After a deeply disappointing Sunday, Britain's William Fox-Pitt admitted this morning that the effort the eventing team needed to make was "not superhuman, but not far off." That turned out to be a fair prediction of what followed.

On a day like this, and a course like this, nobody was ever going to manage the three-odd miles and 29 fences in the eight minutes recommended.

But Fox-Pitt, on Parkmore Ed, made up for his 34th place in the dressage yesterday with a seriously impressive ride, recording the second-fastest time of 8min 25secs and a penalty of just 10 points. His individual ranking is now 14th.

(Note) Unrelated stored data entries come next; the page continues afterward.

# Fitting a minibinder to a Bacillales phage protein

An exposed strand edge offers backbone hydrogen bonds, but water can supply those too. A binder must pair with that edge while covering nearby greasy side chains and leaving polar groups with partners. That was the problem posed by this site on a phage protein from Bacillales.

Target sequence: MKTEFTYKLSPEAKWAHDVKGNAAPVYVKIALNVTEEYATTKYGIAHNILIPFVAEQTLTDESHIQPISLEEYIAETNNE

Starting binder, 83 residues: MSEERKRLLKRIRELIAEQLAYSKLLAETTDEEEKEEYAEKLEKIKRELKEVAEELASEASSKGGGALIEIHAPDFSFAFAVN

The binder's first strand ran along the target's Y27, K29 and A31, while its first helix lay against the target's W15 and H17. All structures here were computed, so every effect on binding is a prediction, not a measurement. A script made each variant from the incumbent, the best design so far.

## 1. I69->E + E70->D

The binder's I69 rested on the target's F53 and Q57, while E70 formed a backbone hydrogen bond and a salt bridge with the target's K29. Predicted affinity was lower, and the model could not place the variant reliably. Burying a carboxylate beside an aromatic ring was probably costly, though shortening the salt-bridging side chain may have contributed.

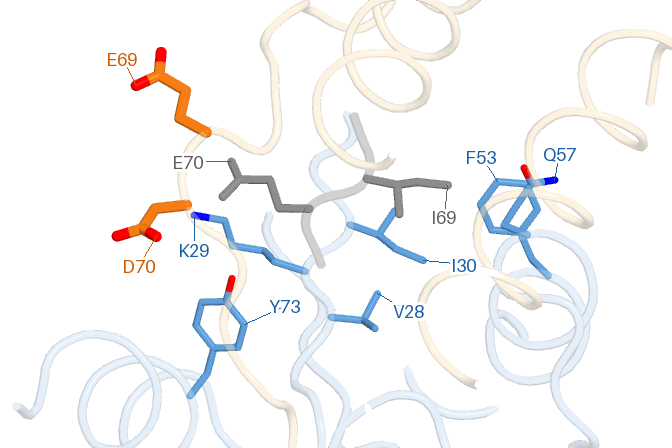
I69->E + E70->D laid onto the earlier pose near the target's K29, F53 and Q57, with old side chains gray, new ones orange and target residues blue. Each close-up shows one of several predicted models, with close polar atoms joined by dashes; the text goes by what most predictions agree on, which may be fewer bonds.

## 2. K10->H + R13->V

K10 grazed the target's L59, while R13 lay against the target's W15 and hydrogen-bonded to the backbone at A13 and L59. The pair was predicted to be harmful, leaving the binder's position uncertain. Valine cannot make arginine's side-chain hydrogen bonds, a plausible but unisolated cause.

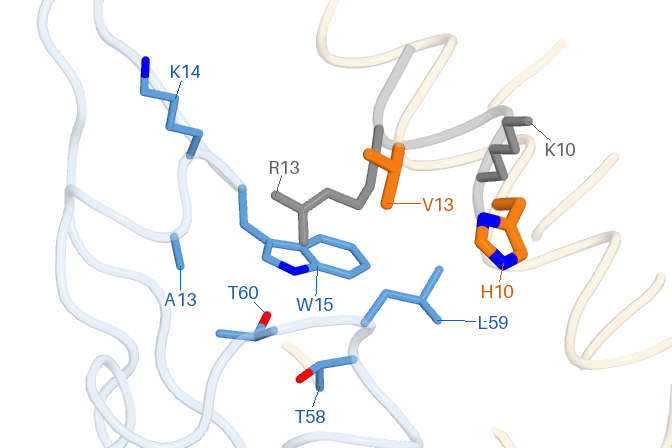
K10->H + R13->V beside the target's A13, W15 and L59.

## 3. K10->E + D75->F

This, however, is the only Olympic sport where women compete alongside, and on equal terms with, men. On Call Again Cavalier, it was King, a former butcher's shop assistant from Devon, who saved Britain from disaster yesterday. And today it was King, after a ride of 8min 43secs and 18 penalty points, who brought herself up from overall ninth to fifth, the highest-ranking British rider, and the serious prospect of an individual medal.

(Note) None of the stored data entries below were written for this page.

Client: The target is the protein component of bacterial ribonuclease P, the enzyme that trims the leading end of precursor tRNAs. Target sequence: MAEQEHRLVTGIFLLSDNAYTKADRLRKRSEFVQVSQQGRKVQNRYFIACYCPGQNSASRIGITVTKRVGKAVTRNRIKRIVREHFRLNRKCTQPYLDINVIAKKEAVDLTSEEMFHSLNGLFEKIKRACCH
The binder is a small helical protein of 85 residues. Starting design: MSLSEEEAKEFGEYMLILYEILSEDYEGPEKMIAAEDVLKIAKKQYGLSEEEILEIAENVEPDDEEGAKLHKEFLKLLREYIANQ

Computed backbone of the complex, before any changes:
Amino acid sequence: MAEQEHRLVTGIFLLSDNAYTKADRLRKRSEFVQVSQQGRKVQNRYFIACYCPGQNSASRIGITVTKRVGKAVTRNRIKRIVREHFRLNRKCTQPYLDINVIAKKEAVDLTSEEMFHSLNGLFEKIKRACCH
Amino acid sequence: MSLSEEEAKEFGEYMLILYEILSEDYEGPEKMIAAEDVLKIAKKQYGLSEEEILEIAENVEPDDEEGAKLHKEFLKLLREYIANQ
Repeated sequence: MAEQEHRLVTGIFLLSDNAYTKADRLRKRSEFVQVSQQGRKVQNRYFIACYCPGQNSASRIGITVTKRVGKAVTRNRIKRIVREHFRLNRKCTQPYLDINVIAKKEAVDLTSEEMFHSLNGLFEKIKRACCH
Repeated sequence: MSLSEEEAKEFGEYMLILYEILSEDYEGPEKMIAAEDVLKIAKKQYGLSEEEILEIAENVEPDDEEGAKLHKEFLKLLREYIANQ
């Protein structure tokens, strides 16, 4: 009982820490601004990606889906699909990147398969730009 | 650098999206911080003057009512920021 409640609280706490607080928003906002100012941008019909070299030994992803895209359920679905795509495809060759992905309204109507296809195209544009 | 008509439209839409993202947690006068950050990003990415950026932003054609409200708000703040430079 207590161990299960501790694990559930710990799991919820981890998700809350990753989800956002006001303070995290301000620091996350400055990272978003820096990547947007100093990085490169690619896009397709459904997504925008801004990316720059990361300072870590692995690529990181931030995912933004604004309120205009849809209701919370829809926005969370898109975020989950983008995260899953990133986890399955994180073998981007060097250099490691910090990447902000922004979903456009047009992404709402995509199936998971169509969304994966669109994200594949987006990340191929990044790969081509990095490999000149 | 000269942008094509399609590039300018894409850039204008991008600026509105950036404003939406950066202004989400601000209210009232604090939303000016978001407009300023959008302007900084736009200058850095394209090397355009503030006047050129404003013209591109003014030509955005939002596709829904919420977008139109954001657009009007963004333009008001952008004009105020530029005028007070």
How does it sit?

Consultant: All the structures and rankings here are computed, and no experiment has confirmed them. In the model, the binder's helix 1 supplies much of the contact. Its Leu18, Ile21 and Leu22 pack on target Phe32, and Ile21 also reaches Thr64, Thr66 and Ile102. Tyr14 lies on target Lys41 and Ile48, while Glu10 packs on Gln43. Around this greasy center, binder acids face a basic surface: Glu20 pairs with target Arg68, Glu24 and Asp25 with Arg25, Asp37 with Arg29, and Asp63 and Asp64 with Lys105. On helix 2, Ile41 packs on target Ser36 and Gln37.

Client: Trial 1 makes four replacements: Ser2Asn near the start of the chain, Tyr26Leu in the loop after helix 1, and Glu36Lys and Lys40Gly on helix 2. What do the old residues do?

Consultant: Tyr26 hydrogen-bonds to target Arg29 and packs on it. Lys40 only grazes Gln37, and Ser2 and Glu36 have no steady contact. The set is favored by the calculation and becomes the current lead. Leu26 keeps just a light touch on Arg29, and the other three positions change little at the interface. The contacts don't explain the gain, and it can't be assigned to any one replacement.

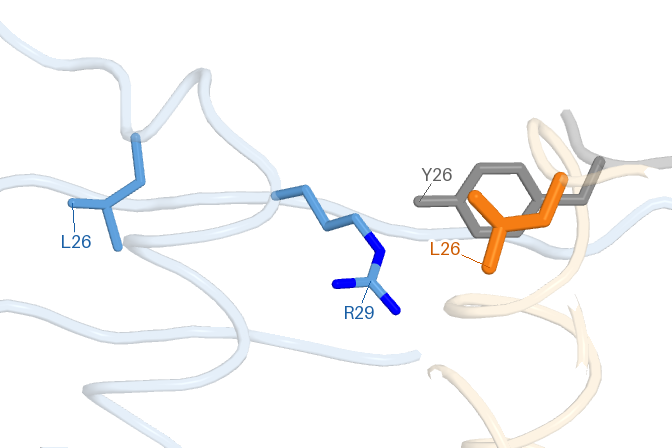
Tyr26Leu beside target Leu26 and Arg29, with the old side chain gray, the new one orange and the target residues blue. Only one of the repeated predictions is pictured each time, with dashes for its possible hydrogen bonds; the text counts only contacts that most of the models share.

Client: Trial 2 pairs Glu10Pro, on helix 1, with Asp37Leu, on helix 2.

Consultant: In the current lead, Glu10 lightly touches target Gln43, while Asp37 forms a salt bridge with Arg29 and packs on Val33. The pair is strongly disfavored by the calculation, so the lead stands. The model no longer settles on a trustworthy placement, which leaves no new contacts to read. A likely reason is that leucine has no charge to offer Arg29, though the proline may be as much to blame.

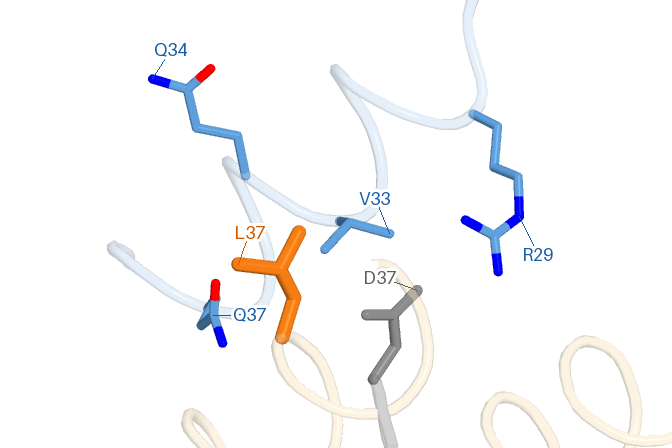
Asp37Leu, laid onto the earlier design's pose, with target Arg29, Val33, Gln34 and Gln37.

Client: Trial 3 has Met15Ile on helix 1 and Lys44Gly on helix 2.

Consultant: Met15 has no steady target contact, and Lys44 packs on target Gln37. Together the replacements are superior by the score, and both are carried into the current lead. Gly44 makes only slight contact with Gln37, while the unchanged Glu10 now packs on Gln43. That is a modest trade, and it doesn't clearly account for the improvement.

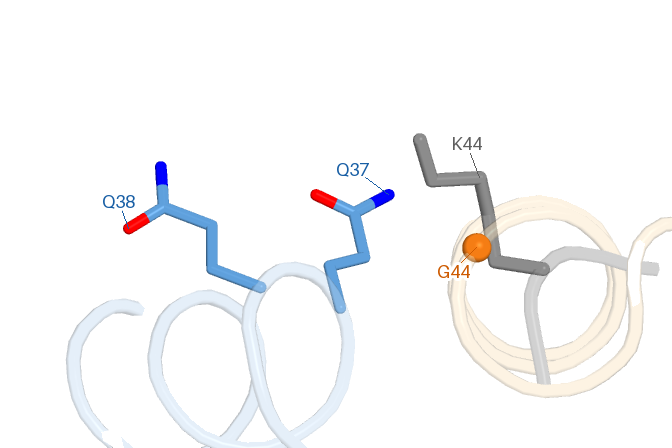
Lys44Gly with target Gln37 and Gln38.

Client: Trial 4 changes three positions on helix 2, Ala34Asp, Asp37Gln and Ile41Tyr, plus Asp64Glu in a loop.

Roared on by members of Hong Kong's massive expat British contingent, who lined the sodden course, King finished with her hand over her mouth in excitementa doily of white sweat hanging down the horse's front.

"We're all over the moon," she said afterwards. "We have pulled back up to a real competitive place."

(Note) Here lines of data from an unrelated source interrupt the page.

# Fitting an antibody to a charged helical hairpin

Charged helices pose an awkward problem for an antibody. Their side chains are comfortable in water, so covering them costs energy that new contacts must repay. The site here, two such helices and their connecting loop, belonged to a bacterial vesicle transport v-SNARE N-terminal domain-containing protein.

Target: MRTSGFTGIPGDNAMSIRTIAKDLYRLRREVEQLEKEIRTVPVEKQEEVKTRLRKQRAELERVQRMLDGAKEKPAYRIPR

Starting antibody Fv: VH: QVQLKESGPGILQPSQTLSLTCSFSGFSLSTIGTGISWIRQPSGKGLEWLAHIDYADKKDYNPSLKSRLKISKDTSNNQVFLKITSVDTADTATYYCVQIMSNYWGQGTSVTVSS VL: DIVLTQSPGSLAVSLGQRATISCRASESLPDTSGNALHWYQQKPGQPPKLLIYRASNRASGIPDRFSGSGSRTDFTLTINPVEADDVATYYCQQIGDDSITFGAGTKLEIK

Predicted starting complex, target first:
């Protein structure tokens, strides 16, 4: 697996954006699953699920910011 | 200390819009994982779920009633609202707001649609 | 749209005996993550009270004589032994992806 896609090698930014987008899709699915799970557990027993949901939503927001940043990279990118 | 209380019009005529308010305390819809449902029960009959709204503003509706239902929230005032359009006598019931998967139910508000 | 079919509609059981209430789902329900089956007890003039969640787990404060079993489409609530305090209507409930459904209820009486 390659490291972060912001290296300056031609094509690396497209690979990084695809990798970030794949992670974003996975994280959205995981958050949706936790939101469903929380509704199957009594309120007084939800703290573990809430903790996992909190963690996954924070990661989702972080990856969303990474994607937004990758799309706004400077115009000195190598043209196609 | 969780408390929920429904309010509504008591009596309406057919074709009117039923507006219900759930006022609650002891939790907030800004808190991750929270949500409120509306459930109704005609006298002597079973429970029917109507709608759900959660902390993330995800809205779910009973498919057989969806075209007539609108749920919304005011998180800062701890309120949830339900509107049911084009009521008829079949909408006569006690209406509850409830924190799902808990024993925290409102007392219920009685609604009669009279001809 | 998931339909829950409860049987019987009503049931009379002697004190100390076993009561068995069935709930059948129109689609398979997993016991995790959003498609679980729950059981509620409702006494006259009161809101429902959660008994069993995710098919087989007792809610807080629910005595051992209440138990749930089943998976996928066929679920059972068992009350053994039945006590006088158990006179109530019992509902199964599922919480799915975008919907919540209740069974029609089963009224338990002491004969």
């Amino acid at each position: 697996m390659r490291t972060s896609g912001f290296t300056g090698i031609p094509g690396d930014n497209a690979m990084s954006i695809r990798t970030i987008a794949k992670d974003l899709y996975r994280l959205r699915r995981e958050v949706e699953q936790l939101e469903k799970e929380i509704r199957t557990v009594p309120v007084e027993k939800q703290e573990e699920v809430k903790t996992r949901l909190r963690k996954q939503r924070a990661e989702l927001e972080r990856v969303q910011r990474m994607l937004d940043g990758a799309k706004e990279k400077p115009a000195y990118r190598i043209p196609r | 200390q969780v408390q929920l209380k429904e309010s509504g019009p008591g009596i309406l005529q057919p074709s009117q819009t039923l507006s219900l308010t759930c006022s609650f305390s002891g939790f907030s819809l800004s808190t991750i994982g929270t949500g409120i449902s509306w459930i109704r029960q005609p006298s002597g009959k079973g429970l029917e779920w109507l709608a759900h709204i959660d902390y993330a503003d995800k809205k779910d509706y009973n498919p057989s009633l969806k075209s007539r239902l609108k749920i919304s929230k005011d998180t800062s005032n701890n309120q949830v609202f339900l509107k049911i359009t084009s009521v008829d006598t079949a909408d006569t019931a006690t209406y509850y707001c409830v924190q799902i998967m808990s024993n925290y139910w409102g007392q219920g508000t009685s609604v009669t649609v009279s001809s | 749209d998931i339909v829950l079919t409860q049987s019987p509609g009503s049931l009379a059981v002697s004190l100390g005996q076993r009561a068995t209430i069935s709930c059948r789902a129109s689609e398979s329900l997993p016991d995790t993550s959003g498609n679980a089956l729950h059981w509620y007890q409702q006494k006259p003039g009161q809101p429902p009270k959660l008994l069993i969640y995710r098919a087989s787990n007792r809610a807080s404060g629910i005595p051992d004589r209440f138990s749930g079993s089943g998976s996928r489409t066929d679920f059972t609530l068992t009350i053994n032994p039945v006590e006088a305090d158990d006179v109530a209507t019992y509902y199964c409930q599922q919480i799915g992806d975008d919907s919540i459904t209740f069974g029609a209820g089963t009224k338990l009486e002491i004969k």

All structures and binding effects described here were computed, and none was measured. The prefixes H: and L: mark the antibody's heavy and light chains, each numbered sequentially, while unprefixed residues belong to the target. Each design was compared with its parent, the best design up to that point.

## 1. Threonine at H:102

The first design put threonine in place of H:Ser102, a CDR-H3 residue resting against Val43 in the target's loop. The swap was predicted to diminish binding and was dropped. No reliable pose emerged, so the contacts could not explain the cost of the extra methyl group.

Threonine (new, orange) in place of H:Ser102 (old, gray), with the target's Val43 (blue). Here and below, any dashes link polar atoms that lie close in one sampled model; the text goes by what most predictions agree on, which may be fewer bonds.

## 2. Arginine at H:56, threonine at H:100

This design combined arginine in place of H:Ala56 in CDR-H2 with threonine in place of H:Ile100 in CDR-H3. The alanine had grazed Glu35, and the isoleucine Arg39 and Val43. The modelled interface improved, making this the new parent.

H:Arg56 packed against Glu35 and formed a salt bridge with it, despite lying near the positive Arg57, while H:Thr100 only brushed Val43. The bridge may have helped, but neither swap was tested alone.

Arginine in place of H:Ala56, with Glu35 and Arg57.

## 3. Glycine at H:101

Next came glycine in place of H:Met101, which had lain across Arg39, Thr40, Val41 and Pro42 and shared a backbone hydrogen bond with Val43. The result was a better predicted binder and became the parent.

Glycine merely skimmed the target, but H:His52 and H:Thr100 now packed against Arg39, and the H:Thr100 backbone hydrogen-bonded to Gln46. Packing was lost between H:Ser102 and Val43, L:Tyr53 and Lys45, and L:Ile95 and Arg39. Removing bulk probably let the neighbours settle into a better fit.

The weather, if not ideal for spectators, was probably the best of the available options for a northern European horse. What was, a few days ago, a near-typhoon, threatening to halt the competition, diminished to a drizzle then ended as a deluge, mitigating some of the fierce 32-degree heat which had been the competitors' most serious concern.

"You don't notice the rain," said King. "It goes so fast. It was a very busy course to ride, and you're just trying to get round."

Tina Cook, on Miners Frolic. and Daisy Dick. on Spring Along, also turned in strong performances and pulled themselves up overall from 13th to 10th, and from 37th to 24th, respectively.

"We were completely blessed with the weather," said Dick. "Everything was coming at you at a thousand miles an hour, but Spring Along was fantastic."

The Australians, meanwhile, the big winners of yesterday's dressage, lost ground, ceding first place to Germany.

Nine of the starters - almost a tenth of the field - were eliminated after falling in this most dangerous and testing of events. Alex Hua Tian, China's first ever competitor, was one of them, out after falling at the Yu Ta Hai Rockery. "I am so disappointed with myself," he said, miserably. "It was completely my fault. I can't believe it has ended with a fall."

The Hong Kong Olympic experience is very different from the Beijing one. This "special administrative region" is the only place in China that holds mass demonstrations to mark the anniversary of the Tiananmen Square massacre. It is, indeed, the only place that is allowed to.

There have been no major demos here this week - but in a place still unquestionably marked by its colonial heritage, with its Leyland double-decker buses and its British-style street signs with the names given first in English, Olympic fever is noticeably less pronounced.

Yesterday in Victoria Park, the lawns were filled, as usual, with thousands of Indonesian maids on their Sunday off. But an area where the locals could come to watch the proceedings in Beijing on a big screen was almost deserted.

The big Hong Kong story this morning is a fatal building fire, not the Olympics. And although Hong Kong is horse-mad, some locals, accustomed to the sugar rush of the racecourse, have complained that the equestrian events are "boring."

But as they go into the final day, less than the cost of a single mistake separates the teams here. And Britain's medalwinning canter 1200 miles to the north is being replicated in Hong Kong. That, for now, sounds exciting enough.